– W mojej ocenie złożyły się na to dwa czynniki: dyscyplina kosztowa oraz wysoki przyrost aktywów towarzystw w ubiegłym roku – wyjaśnia Kamil Kosiński, dyrektor finansowy PTE Pekao Pioneer.
W końcu marca tego roku w otwartych funduszach emerytalnych, którymi zarządzają PTE, było 274,1 mld zł w porównaniu do 237,9 mld zł przed rokiem. Koszty ponoszone przez PTE wyniosły w I kw. 168,1 mln zł wobec 195,7 mln zł rok wcześniej. To w dużej mierze efekt spadku kosztów akwizycji związany z zakazem samodzielnego zdobywania klientów.

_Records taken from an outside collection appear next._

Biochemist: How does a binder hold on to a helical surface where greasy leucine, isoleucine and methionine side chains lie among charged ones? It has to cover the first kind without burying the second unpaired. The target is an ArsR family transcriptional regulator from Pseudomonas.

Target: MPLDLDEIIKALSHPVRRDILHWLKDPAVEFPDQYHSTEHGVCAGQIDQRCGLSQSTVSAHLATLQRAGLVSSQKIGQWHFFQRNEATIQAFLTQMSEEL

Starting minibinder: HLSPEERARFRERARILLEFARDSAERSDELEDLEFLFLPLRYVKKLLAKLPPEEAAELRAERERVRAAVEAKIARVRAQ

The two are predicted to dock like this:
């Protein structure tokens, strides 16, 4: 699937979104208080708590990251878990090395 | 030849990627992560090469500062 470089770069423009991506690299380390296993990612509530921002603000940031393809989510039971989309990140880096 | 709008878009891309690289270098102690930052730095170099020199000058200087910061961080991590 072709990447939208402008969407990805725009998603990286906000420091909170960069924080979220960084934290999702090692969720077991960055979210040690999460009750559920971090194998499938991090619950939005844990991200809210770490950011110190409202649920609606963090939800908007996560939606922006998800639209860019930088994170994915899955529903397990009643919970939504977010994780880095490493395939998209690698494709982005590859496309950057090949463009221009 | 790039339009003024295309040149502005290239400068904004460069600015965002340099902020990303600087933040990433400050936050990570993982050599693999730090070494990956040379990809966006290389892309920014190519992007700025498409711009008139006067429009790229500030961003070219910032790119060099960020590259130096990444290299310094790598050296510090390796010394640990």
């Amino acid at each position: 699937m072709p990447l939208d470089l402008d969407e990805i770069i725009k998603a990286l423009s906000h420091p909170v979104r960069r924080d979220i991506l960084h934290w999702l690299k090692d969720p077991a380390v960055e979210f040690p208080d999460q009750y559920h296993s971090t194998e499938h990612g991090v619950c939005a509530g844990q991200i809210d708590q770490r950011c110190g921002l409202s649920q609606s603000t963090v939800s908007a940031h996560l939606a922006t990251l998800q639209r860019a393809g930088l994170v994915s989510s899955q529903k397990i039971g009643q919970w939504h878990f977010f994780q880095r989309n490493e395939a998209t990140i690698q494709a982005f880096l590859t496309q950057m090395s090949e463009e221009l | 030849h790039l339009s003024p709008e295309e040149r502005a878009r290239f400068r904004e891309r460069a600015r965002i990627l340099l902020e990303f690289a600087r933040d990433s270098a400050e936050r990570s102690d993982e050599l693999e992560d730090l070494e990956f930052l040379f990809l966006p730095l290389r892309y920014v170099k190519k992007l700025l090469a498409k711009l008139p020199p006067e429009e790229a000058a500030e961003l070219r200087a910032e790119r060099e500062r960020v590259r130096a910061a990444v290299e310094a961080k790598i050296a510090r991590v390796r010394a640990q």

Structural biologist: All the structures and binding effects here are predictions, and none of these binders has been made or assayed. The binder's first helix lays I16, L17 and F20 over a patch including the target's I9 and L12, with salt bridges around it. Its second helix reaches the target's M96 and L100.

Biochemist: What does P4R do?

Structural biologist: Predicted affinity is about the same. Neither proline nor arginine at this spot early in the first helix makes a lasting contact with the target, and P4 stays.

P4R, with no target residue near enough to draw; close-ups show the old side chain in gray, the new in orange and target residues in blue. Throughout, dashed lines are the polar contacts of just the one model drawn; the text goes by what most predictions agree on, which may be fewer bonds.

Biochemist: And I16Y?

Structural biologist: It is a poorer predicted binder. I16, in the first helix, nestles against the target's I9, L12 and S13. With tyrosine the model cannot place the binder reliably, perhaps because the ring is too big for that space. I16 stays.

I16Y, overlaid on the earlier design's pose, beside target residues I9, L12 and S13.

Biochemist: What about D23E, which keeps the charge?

– Dobre wyniki PTE są związane z wysokimi zyskami, jakie przynoszą dokonywane przez nie inwestycje, i to w kolejnym roku dekoniunktury gospodarczej – ocenia Piotr Królikowski, prezes PTE Nordea. – Jest to ważne zwłaszcza w momencie, kiedy zarzuca się funduszom, że nie będą w stanie wypracować wysokich zysków i zapewnić swoim członkom emerytur na odpowiednim poziomie. Jeśli prowadzimy dyskusję na temat przyszłości funduszy, powinna ona być merytoryczna, a najważniejszymi argumentami, jakimi posługują się strony dyskusji, powinny być właśnie osiągane przez PTE wyniki – dodał.
Reklama
Łączne przychody towarzystw wynikające z zarządzania otwartymi funduszami emerytalnymi wyniosły 397,5 mln zł w I kw. 2013 r. wobec 362,2 mln zł rok wcześniej.
KNF podała także wyniki finansowe otwartych funduszy emerytalnych. Te zaś miały w I kw. blisko 2,3 mld zł straty. Wynikało to z tego, że spadła wartość jednostek rozrachunkowych OFE. Dla porównania – w pierwszych trzech miesiącach 2012 r. fundusze miały 11,2 mld zł straty.